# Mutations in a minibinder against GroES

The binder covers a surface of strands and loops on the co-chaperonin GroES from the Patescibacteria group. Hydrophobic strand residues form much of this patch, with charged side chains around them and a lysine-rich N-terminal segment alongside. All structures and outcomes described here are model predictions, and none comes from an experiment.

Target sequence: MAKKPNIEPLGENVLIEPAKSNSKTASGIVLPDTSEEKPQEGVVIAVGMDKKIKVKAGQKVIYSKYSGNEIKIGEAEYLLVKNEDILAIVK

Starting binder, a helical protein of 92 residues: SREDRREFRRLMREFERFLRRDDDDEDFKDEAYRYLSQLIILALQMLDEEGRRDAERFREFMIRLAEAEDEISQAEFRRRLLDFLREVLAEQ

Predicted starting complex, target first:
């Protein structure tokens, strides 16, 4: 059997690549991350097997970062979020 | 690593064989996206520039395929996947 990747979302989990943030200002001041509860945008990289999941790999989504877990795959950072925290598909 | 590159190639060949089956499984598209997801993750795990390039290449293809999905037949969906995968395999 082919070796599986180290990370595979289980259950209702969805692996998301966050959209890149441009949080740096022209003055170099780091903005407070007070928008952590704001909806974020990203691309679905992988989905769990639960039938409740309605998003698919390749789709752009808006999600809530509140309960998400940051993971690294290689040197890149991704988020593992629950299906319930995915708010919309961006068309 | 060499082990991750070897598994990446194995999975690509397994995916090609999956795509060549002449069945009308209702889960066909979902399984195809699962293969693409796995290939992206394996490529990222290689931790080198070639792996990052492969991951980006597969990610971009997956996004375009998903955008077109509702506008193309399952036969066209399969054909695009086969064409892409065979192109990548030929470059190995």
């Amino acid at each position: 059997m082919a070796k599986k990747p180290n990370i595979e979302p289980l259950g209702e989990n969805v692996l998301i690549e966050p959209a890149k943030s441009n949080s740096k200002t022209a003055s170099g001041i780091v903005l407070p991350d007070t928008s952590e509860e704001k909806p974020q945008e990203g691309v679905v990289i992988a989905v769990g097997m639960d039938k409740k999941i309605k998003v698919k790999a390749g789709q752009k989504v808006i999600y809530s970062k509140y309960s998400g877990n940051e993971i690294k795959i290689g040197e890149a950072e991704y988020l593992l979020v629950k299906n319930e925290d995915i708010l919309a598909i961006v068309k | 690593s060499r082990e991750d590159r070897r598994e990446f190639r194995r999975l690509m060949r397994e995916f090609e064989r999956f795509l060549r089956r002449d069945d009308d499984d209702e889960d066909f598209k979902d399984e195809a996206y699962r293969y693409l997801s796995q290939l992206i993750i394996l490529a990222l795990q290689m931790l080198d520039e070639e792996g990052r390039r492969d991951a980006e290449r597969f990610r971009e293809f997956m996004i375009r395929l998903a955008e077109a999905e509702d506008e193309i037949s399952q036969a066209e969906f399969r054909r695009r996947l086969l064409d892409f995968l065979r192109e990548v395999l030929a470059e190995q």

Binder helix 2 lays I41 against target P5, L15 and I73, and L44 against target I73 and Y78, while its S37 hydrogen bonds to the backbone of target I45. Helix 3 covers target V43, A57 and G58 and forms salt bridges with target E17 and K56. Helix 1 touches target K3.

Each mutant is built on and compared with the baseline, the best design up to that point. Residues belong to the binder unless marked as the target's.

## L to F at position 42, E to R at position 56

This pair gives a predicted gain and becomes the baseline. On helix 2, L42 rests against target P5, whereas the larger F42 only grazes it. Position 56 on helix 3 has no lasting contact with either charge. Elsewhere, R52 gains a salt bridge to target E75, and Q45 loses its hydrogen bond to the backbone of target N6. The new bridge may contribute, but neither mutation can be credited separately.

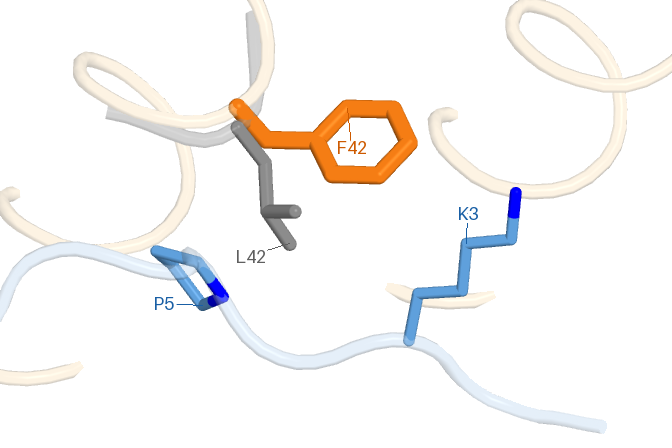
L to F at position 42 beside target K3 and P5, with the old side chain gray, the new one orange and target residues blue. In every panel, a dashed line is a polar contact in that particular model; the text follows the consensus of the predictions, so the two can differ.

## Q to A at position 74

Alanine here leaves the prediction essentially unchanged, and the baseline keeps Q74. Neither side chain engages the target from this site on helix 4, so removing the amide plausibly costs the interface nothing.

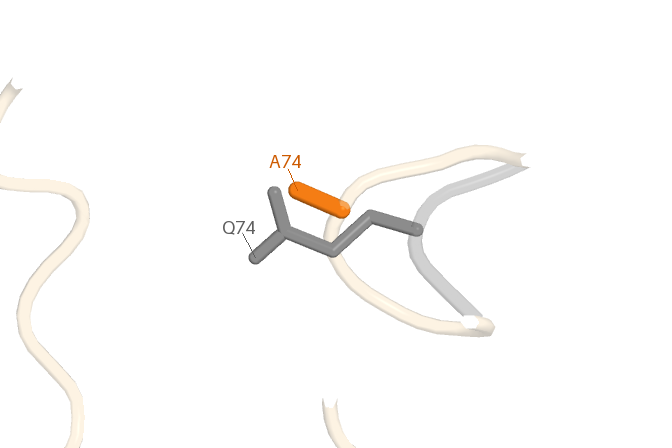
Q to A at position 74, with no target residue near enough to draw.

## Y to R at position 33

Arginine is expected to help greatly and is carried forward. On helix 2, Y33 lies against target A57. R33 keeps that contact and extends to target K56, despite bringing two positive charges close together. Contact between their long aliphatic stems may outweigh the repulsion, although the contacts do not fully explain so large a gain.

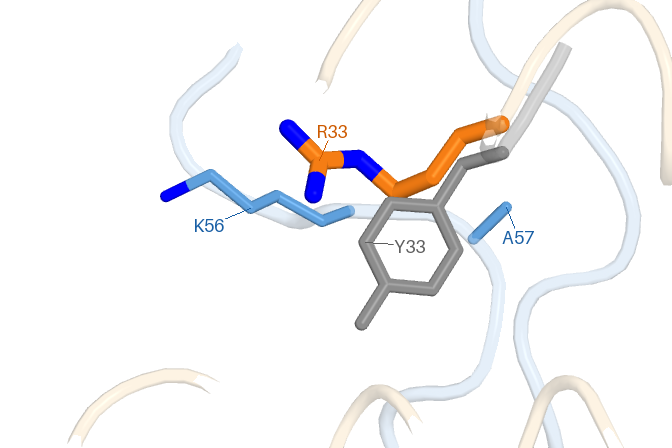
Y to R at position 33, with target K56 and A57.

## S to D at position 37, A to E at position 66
※ ※ ※
**What this task involves**
Please set down the data above exactly as given, leaving every picture out.

**Task solution**
# Mutations in a minibinder against GroES

The binder covers a surface of strands and loops on the co-chaperonin GroES from the Patescibacteria group. Hydrophobic strand residues form much of this patch, with charged side chains around them and a lysine-rich N-terminal segment alongside. All structures and outcomes described here are model predictions, and none comes from an experiment.

Target sequence: MAKKPNIEPLGENVLIEPAKSNSKTASGIVLPDTSEEKPQEGVVIAVGMDKKIKVKAGQKVIYSKYSGNEIKIGEAEYLLVKNEDILAIVK

Starting binder, a helical protein of 92 residues: SREDRREFRRLMREFERFLRRDDDDEDFKDEAYRYLSQLIILALQMLDEEGRRDAERFREFMIRLAEAEDEISQAEFRRRLLDFLREVLAEQ

Predicted starting complex, target first:
């Protein structure tokens, strides 16, 4: 059997690549991350097997970062979020 | 690593064989996206520039395929996947 990747979302989990943030200002001041509860945008990289999941790999989504877990795959950072925290598909 | 590159190639060949089956499984598209997801993750795990390039290449293809999905037949969906995968395999 082919070796599986180290990370595979289980259950209702969805692996998301966050959209890149441009949080740096022209003055170099780091903005407070007070928008952590704001909806974020990203691309679905992988989905769990639960039938409740309605998003698919390749789709752009808006999600809530509140309960998400940051993971690294290689040197890149991704988020593992629950299906319930995915708010919309961006068309 | 060499082990991750070897598994990446194995999975690509397994995916090609999956795509060549002449069945009308209702889960066909979902399984195809699962293969693409796995290939992206394996490529990222290689931790080198070639792996990052492969991951980006597969990610971009997956996004375009998903955008077109509702506008193309399952036969066209399969054909695009086969064409892409065979192109990548030929470059190995």
């Amino acid at each position: 059997m082919a070796k599986k990747p180290n990370i595979e979302p289980l259950g209702e989990n969805v692996l998301i690549e966050p959209a890149k943030s441009n949080s740096k200002t022209a003055s170099g001041i780091v903005l407070p991350d007070t928008s952590e509860e704001k909806p974020q945008e990203g691309v679905v990289i992988a989905v769990g097997m639960d039938k409740k999941i309605k998003v698919k790999a390749g789709q752009k989504v808006i999600y809530s970062k509140y309960s998400g877990n940051e993971i690294k795959i290689g040197e890149a950072e991704y988020l593992l979020v629950k299906n319930e925290d995915i708010l919309a598909i961006v068309k | 690593s060499r082990e991750d590159r070897r598994e990446f190639r194995r999975l690509m060949r397994e995916f090609e064989r999956f795509l060549r089956r002449d069945d009308d499984d209702e889960d066909f598209k979902d399984e195809a996206y699962r293969y693409l997801s796995q290939l992206i993750i394996l490529a990222l795990q290689m931790l080198d520039e070639e792996g990052r390039r492969d991951a980006e290449r597969f990610r971009e293809f997956m996004i375009r395929l998903a955008e077109a999905e509702d506008e193309i037949s399952q036969a066209e969906f399969r054909r695009r996947l086969l064409d892409f995968l065979r192109e990548v395999l030929a470059e190995q």

Binder helix 2 lays I41 against target P5, L15 and I73, and L44 against target I73 and Y78, while its S37 hydrogen bonds to the backbone of target I45. Helix 3 covers target V43, A57 and G58 and forms salt bridges with target E17 and K56. Helix 1 touches target K3.

Each mutant is built on and compared with the baseline, the best design up to that point. Residues belong to the binder unless marked as the target's.

## L to F at position 42, E to R at position 56

This pair gives a predicted gain and becomes the baseline. On helix 2, L42 rests against target P5, whereas the larger F42 only grazes it. Position 56 on helix 3 has no lasting contact with either charge. Elsewhere, R52 gains a salt bridge to target E75, and Q45 loses its hydrogen bond to the backbone of target N6. The new bridge may contribute, but neither mutation can be credited separately.

L to F at position 42 beside target K3 and P5, with the old side chain gray, the new one orange and target residues blue. In every panel, a dashed line is a polar contact in that particular model; the text follows the consensus of the predictions, so the two can differ.

## Q to A at position 74

Alanine here leaves the prediction essentially unchanged, and the baseline keeps Q74. Neither side chain engages the target from this site on helix 4, so removing the amide plausibly costs the interface nothing.

Q to A at position 74, with no target residue near enough to draw.

## Y to R at position 33

Arginine is expected to help greatly and is carried forward. On helix 2, Y33 lies against target A57. R33 keeps that contact and extends to target K56, despite bringing two positive charges close together. Contact between their long aliphatic stems may outweigh the repulsion, although the contacts do not fully explain so large a gain.

Y to R at position 33, with target K56 and A57.

## S to D at position 37, A to E at position 66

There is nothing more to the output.